**Problem statement:**
In the data that follows, count the lines where "NRELEALKRLHKRLAKERERSIDEVFGFIDRQNLSKEEKEELKNIFGAPFYRMGVMLELMQDMIVEME" appears, and write only the number.

**Records for the task:**

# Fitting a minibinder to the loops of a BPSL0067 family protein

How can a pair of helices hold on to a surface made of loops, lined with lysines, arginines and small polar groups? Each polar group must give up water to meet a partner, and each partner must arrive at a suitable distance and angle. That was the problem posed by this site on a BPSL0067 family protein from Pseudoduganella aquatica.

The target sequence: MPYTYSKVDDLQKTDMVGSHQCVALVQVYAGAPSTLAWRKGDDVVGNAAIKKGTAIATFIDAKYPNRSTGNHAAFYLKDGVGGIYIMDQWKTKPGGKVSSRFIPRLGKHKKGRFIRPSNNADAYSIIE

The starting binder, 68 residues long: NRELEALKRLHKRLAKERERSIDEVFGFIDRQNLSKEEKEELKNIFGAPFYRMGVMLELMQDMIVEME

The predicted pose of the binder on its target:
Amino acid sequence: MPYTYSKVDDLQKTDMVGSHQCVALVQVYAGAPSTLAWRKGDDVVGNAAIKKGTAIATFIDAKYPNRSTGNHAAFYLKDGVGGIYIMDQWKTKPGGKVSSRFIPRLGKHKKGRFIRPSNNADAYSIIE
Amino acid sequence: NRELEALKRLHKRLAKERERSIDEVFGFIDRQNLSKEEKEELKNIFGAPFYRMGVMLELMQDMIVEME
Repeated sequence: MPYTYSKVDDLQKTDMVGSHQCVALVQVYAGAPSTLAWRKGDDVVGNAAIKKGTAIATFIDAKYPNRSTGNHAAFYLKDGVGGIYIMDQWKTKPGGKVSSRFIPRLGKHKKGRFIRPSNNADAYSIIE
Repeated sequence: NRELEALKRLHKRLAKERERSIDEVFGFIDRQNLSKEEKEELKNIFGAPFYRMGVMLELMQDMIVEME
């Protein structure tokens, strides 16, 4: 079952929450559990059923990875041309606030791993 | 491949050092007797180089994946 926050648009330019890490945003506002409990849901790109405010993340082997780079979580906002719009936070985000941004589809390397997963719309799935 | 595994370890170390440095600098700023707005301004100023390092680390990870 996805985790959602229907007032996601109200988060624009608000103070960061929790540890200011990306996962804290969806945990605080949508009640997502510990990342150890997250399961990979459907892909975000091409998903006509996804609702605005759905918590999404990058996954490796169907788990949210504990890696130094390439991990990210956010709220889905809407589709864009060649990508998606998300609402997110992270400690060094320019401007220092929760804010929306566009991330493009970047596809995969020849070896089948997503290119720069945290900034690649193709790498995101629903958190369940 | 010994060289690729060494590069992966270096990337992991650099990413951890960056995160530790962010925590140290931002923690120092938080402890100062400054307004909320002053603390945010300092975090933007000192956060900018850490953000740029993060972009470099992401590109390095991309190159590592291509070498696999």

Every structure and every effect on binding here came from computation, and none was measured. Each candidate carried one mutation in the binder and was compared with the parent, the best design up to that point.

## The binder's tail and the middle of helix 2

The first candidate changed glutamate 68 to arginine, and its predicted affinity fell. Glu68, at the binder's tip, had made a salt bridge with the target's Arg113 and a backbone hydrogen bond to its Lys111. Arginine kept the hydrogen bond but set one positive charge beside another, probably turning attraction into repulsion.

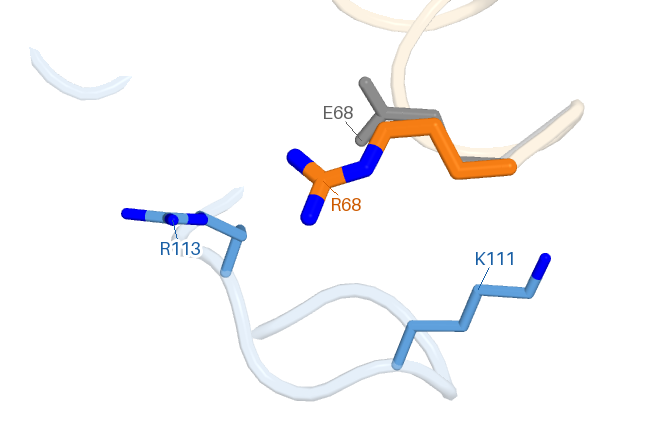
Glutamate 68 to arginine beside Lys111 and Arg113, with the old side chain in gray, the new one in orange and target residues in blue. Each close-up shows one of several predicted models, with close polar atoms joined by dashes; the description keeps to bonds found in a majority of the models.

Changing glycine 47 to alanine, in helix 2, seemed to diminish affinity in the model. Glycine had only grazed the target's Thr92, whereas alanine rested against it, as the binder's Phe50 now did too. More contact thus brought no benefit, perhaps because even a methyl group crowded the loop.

**Solution to the problem:**
3